# Exercise aim
Begin at the line below that holds "LC p.Tyr94Phe among Gln50, Glu122 and Pro123." and end at the line that holds "If LC p.Trp96Tyr", transcribing each line exactly and skipping any picture.

--- Supplied records Enclosed Below ---

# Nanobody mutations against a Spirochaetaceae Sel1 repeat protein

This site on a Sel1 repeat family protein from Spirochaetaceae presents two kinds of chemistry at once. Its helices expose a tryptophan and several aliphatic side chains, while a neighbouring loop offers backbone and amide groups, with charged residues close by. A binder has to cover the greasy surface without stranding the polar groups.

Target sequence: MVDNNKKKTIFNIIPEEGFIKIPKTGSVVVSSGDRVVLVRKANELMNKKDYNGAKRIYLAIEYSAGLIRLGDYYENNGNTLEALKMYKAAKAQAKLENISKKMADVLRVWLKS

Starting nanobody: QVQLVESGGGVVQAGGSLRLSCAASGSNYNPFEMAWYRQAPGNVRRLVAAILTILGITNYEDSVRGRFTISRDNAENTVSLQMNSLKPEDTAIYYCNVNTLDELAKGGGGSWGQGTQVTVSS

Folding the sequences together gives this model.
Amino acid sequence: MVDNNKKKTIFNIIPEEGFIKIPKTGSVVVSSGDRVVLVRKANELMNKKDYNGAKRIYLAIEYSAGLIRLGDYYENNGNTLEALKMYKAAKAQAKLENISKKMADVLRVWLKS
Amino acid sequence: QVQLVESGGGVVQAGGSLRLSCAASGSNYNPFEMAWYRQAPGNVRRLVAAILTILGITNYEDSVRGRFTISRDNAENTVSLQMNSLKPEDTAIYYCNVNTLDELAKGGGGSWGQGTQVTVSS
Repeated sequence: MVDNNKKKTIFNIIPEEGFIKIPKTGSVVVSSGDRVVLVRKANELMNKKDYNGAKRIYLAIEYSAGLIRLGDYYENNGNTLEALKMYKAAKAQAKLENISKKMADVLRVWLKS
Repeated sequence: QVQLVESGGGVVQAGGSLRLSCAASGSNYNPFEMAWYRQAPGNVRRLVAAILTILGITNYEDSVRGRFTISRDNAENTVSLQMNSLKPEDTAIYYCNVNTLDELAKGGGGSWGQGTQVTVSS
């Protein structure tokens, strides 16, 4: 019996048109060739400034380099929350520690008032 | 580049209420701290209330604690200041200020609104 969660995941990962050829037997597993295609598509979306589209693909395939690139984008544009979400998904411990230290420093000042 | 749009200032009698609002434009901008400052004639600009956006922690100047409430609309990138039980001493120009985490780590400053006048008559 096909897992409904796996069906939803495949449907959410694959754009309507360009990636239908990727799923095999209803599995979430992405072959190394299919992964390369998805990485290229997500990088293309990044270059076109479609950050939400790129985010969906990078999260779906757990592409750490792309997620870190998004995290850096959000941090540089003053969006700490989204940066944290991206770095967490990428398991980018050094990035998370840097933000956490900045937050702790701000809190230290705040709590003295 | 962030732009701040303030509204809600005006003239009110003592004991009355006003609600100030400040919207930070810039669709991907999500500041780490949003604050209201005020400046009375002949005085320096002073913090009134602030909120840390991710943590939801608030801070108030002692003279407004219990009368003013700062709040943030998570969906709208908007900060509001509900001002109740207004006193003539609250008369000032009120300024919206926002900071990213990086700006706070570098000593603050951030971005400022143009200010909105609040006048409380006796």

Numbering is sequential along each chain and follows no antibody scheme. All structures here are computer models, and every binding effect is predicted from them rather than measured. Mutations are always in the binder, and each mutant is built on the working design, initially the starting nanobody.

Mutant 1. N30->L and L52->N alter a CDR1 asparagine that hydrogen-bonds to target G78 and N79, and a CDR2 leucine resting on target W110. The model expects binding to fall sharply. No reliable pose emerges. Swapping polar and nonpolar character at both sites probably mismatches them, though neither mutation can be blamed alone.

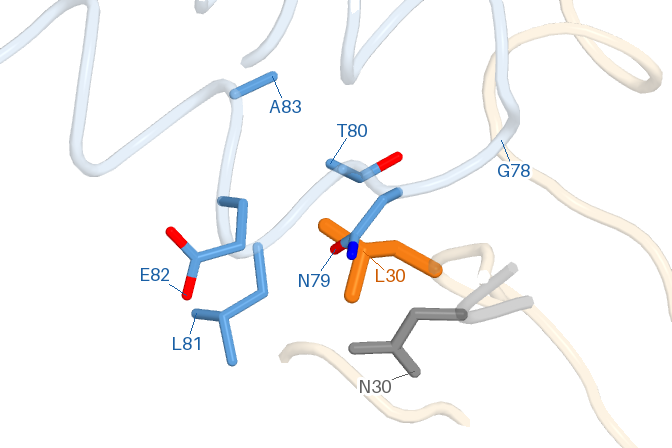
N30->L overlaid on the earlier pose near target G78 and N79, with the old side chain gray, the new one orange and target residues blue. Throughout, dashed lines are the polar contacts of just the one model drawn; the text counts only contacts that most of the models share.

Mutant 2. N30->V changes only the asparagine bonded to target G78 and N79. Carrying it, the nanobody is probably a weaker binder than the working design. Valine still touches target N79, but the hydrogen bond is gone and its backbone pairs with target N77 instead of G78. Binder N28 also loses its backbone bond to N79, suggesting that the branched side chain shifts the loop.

--- End of Enclosed Supplied records ---
--- Supplied records Enclosed Below ---

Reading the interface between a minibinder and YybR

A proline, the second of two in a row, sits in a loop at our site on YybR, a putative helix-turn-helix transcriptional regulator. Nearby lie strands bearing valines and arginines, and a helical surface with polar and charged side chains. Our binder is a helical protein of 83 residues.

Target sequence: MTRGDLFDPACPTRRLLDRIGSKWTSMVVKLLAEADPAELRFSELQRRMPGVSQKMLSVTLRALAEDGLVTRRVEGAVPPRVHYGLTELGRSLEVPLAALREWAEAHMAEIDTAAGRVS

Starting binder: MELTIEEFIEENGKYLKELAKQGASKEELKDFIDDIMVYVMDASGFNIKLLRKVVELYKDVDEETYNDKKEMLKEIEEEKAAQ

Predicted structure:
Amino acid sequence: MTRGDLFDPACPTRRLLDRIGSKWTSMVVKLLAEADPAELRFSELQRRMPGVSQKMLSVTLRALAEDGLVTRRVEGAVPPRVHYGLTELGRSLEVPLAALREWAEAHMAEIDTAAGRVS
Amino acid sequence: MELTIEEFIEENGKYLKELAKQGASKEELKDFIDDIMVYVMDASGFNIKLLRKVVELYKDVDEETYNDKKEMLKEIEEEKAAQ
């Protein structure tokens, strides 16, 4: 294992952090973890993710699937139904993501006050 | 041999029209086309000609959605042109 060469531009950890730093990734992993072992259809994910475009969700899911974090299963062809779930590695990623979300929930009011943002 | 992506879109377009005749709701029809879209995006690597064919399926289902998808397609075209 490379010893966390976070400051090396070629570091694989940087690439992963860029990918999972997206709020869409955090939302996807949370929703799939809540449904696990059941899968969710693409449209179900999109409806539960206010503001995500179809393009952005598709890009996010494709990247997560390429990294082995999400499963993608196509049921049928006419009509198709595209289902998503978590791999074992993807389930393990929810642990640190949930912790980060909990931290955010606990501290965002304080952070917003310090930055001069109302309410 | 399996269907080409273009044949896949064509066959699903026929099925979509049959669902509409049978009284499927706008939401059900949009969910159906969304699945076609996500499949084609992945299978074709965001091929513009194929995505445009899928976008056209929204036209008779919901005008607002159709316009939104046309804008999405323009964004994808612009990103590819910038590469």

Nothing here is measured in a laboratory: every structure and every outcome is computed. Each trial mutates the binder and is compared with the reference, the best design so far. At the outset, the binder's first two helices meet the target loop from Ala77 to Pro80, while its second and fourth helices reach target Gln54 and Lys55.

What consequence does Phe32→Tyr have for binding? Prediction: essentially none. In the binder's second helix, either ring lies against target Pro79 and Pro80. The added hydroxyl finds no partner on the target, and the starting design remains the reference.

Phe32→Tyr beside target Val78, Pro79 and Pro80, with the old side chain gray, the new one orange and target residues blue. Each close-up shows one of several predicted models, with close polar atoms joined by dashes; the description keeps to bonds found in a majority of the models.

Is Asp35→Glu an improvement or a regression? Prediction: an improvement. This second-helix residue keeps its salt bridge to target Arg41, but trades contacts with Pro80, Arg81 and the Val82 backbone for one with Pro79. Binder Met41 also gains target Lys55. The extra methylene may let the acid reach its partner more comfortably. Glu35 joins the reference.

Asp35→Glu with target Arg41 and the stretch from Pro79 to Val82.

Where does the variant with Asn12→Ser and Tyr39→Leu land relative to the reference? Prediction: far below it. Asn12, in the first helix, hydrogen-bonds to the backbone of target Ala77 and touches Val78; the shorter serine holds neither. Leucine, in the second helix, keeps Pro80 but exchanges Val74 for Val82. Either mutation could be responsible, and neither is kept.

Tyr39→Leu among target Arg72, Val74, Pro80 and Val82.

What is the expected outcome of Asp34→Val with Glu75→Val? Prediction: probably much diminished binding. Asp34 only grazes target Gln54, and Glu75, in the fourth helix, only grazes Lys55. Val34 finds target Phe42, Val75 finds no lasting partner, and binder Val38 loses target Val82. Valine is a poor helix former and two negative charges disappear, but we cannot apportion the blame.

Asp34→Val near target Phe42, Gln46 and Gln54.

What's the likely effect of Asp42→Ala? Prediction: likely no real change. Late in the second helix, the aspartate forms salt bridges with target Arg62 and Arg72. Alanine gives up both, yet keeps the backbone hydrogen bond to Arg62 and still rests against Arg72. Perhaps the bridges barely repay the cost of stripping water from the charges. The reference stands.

--- End of Enclosed Supplied records ---
--- Supplied records Enclosed Below ---

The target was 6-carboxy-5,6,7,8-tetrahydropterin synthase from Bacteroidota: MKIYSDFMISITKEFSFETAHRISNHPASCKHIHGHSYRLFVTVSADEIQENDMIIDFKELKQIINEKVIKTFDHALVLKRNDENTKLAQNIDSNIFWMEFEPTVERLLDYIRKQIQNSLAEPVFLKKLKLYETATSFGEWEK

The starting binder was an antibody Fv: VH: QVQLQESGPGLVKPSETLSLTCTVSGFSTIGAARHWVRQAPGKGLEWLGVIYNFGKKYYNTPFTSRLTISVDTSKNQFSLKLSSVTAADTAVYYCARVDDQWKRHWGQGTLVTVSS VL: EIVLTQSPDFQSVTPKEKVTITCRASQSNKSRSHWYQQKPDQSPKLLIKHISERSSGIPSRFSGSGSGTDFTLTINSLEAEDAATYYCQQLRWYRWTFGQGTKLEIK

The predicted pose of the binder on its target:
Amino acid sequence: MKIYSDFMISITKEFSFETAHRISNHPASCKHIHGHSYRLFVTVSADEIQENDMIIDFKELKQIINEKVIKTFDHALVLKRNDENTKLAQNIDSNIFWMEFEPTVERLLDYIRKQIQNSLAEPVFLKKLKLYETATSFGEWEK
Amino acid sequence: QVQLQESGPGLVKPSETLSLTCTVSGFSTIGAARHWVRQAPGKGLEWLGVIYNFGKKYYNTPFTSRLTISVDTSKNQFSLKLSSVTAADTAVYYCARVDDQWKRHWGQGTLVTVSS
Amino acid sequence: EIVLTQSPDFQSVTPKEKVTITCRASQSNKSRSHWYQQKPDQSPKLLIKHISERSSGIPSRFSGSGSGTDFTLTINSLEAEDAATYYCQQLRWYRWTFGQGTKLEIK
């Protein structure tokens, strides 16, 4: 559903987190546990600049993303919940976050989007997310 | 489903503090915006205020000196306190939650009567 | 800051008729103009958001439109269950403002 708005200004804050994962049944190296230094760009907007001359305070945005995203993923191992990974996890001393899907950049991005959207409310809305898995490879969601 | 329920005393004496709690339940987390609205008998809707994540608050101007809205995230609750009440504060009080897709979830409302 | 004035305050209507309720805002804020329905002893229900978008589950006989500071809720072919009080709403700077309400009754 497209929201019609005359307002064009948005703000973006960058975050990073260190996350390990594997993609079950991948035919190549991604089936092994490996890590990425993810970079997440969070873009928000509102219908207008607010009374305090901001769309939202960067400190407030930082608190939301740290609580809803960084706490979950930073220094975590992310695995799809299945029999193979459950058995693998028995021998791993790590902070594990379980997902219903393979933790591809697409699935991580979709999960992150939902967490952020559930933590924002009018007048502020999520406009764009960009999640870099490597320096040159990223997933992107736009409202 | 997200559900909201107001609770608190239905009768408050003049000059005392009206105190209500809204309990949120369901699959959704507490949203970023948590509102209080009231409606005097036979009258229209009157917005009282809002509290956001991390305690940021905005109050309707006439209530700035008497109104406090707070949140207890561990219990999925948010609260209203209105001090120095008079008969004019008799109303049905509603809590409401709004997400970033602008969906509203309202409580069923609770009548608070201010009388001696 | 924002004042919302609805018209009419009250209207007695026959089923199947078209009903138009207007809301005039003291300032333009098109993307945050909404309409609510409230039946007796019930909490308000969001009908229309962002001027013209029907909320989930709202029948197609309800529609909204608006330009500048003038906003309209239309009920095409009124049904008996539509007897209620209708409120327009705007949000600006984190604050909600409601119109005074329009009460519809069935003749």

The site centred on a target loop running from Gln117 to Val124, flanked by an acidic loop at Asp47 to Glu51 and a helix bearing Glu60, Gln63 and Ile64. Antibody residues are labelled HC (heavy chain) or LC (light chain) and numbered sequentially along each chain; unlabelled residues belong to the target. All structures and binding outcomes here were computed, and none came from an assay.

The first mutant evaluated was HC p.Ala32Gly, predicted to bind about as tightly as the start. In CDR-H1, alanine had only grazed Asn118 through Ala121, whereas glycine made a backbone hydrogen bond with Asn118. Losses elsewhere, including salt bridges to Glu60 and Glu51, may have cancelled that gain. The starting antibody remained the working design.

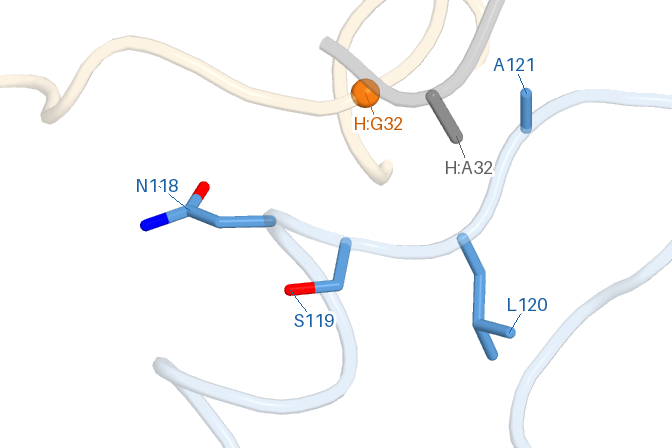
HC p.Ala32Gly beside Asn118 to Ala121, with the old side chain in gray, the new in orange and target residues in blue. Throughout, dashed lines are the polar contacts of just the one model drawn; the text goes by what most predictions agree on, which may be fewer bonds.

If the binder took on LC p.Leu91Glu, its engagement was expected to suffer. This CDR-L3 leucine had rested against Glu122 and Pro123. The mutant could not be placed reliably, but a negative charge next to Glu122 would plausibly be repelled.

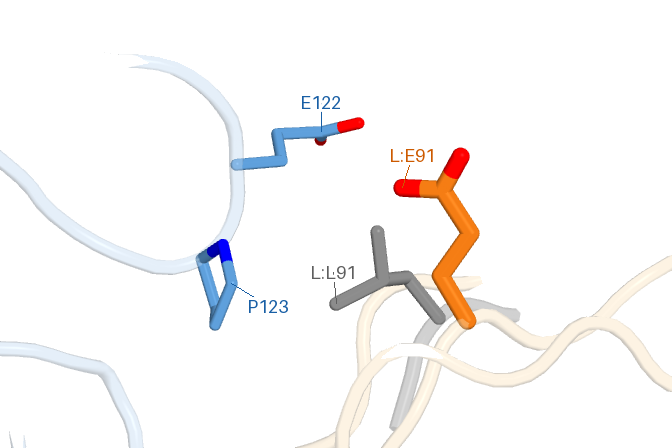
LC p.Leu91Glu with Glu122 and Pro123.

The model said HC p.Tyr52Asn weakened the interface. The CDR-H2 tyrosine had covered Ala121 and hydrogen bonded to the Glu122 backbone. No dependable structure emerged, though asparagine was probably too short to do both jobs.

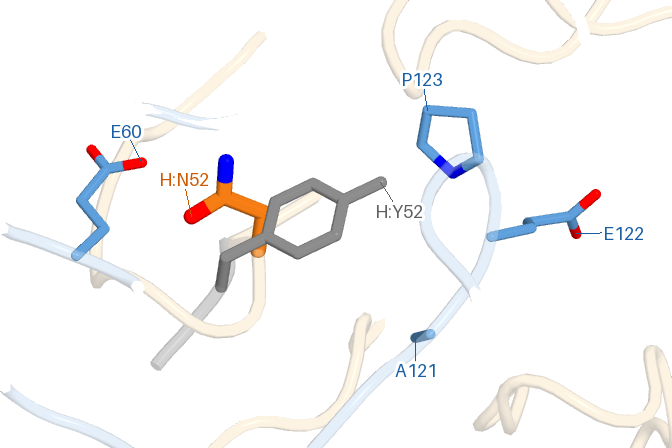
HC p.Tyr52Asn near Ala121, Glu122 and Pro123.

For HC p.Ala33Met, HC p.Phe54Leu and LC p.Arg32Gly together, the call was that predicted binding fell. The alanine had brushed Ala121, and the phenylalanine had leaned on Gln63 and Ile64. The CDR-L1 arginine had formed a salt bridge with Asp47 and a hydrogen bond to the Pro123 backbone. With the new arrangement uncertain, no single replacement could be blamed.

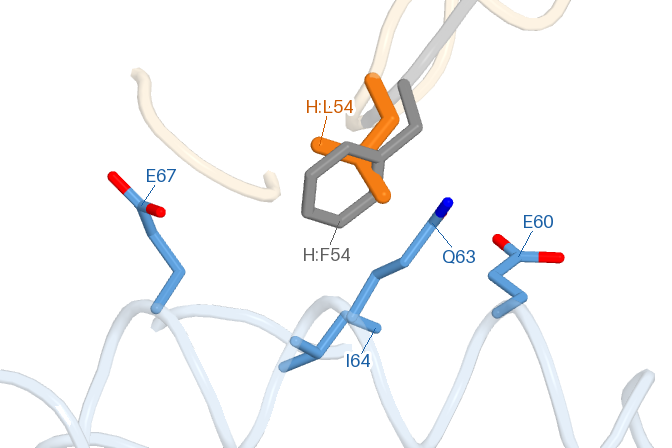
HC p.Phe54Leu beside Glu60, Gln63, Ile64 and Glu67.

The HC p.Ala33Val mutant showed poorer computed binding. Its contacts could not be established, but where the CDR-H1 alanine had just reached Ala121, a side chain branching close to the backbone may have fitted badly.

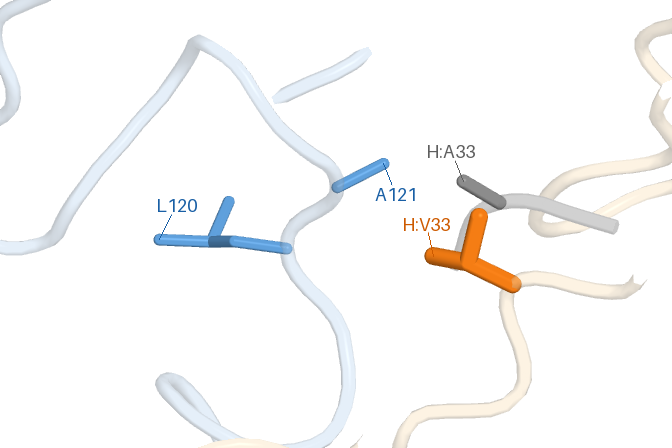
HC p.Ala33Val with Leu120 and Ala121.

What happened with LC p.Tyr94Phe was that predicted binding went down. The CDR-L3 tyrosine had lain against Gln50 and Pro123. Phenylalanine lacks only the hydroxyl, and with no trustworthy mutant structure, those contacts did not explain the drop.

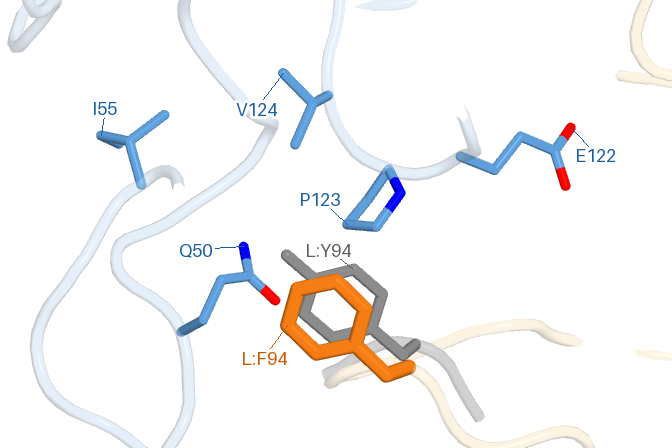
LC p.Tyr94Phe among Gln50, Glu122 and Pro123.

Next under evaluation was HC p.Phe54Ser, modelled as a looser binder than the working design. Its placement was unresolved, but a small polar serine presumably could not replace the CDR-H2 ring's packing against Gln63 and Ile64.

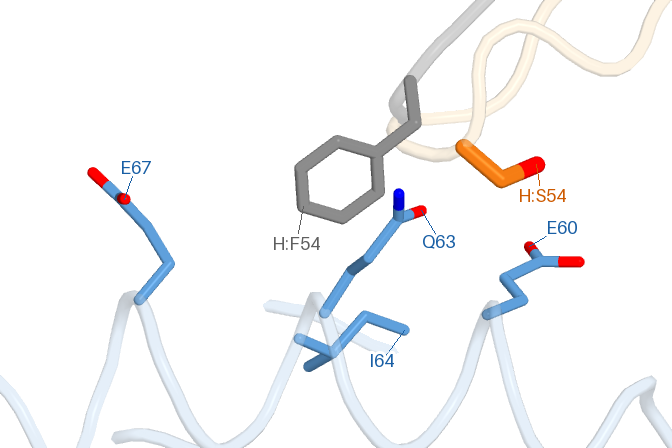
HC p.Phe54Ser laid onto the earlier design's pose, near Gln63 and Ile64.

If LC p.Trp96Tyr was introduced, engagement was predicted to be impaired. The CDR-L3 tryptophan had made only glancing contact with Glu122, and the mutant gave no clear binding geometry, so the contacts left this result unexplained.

--- End of Enclosed Supplied records ---

# Task answer
LC p.Tyr94Phe among Gln50, Glu122 and Pro123.

Next under evaluation was HC p.Phe54Ser, modelled as a looser binder than the working design. Its placement was unresolved, but a small polar serine presumably could not replace the CDR-H2 ring's packing against Gln63 and Ile64.

HC p.Phe54Ser laid onto the earlier design's pose, near Gln63 and Ile64.

If LC p.Trp96Tyr was introduced, engagement was predicted to be impaired. The CDR-L3 tryptophan had made only glancing contact with Glu122, and the mutant gave no clear binding geometry, so the contacts left this result unexplained.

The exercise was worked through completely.